**YOUR INSTRUCTIONS**: Find how many lines in the material hold the word "beside", then state that number and nothing more.

**SOURCE RECORDS**:
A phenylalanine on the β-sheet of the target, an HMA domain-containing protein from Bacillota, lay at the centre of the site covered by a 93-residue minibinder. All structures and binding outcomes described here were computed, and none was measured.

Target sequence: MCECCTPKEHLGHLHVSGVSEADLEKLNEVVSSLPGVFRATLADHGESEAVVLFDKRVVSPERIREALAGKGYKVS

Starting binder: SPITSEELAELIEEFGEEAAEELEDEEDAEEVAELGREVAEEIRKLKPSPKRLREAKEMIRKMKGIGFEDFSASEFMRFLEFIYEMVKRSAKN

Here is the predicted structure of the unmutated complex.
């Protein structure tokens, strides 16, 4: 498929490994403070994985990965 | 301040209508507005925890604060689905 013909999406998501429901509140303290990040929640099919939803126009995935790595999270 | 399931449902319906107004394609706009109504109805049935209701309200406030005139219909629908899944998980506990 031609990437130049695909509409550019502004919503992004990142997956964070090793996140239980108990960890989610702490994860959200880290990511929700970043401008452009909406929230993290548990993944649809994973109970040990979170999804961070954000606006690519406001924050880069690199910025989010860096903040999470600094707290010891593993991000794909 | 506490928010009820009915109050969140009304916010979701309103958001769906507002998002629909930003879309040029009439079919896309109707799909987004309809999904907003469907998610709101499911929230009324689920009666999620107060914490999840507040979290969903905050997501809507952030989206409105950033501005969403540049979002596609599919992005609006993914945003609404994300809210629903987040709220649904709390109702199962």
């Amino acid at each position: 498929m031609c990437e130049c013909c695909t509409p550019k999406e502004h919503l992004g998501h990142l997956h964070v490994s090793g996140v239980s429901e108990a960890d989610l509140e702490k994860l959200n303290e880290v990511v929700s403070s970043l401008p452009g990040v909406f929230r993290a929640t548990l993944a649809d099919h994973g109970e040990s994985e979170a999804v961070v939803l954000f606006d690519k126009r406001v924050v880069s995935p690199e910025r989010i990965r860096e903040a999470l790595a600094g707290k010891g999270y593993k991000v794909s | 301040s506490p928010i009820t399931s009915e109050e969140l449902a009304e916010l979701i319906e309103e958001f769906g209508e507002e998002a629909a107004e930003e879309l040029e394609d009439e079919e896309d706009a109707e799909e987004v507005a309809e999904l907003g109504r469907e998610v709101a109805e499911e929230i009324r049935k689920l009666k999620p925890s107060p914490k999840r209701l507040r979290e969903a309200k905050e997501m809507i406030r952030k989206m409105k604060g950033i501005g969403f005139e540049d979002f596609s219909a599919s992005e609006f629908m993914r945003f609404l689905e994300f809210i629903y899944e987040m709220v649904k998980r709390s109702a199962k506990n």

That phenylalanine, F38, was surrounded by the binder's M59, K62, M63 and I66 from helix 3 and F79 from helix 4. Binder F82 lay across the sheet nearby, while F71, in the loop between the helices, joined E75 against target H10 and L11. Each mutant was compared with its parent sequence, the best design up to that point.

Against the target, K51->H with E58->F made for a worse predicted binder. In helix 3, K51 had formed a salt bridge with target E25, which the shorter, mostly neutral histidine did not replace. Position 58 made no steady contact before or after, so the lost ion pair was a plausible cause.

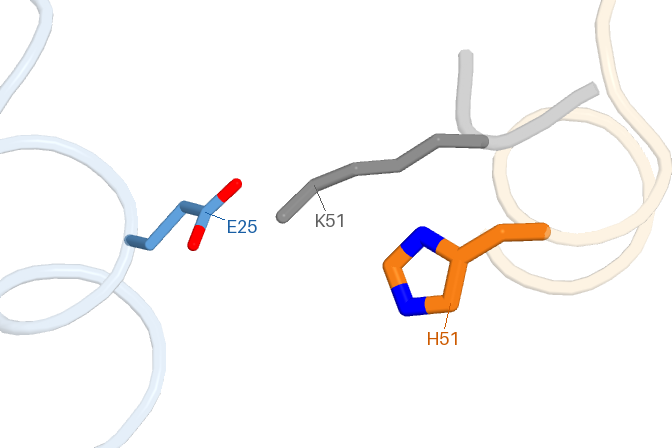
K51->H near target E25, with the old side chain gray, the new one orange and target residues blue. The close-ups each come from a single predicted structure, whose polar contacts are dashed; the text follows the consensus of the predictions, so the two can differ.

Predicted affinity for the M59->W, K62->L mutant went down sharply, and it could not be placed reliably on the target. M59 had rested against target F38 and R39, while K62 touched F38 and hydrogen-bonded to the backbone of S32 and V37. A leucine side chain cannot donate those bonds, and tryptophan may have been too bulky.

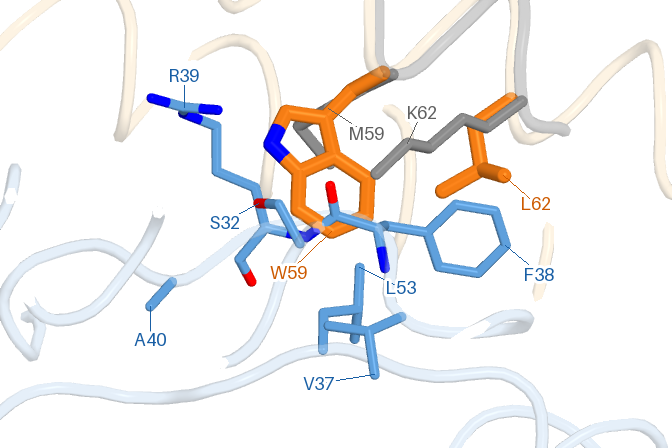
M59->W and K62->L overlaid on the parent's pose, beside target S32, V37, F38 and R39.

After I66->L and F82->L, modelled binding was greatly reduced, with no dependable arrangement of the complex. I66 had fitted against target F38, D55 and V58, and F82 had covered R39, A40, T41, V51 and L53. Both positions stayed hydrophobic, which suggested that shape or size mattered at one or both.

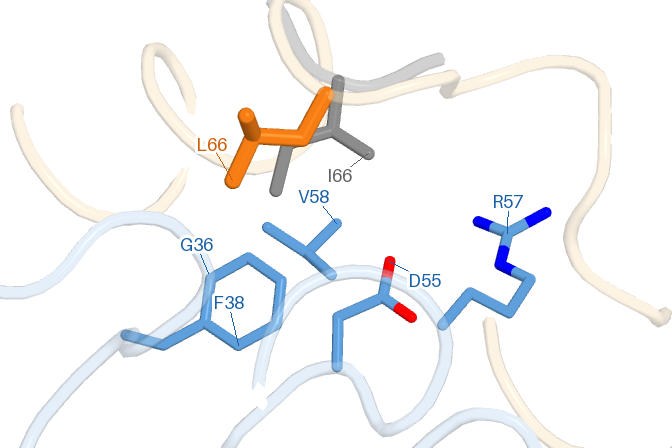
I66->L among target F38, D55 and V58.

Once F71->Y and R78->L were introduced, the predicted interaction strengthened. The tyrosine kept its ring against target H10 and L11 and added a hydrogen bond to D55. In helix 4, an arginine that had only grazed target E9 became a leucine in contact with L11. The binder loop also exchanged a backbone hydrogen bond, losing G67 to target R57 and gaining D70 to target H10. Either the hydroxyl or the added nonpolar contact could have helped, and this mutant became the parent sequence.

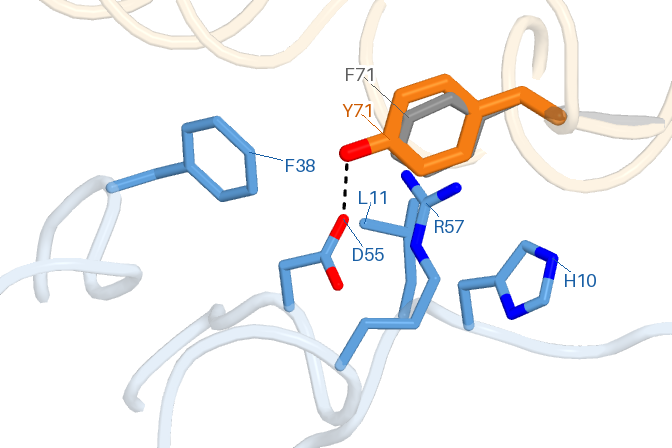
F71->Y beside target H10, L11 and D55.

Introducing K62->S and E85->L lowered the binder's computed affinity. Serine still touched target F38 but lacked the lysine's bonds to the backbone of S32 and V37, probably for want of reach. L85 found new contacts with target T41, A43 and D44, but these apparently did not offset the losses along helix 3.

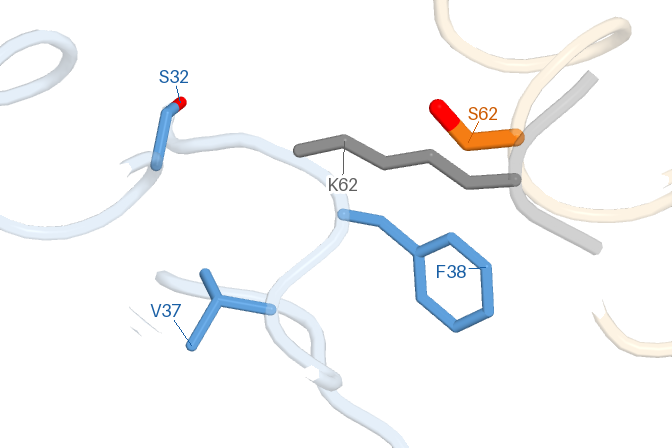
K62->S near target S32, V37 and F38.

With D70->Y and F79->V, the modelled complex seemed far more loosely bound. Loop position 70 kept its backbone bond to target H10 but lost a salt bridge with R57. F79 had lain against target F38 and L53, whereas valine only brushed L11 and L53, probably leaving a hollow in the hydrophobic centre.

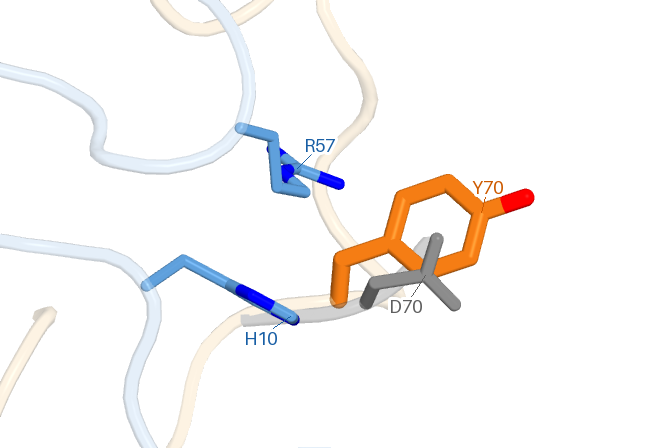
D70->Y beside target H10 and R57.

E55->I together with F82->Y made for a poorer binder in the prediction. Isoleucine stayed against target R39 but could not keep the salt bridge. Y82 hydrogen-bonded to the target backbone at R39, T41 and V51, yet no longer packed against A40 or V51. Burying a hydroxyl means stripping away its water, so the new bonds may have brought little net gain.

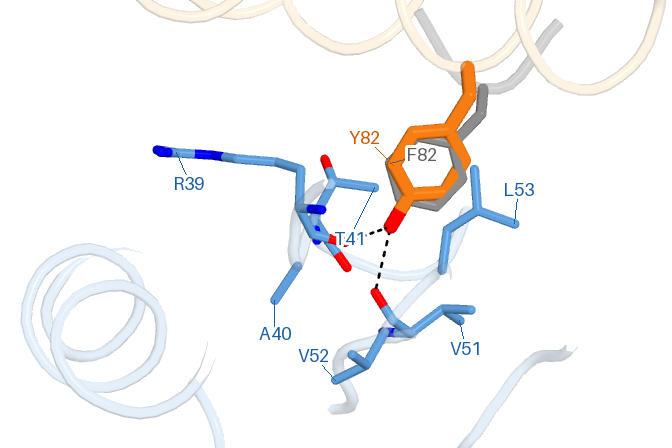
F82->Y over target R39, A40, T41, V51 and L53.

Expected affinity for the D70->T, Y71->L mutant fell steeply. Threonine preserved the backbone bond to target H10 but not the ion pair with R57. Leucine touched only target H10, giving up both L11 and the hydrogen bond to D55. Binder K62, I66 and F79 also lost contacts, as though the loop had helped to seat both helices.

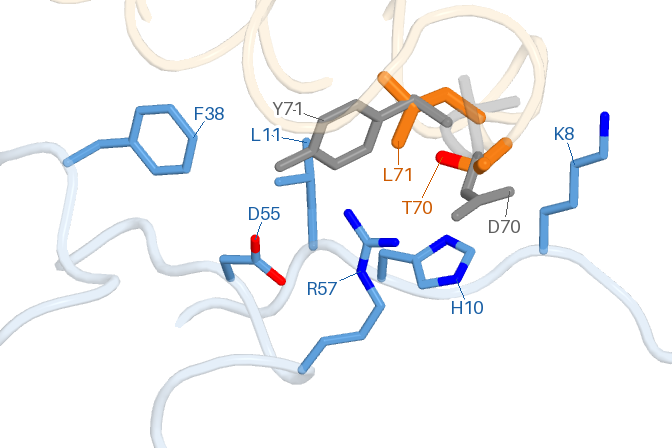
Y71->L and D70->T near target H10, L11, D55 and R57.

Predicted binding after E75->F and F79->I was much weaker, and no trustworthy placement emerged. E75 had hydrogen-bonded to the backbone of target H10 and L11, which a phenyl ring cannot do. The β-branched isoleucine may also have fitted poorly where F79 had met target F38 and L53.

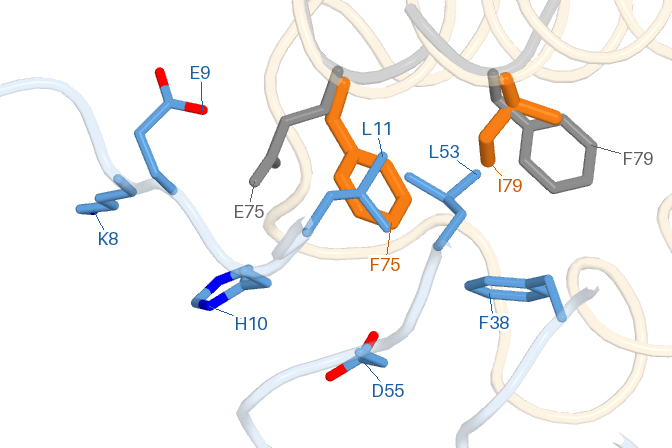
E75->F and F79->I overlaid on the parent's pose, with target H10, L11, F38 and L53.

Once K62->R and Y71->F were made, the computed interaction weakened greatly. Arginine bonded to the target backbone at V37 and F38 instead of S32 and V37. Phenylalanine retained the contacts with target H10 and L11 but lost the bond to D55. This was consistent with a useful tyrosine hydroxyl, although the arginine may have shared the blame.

**WRITTEN REPLY**: 3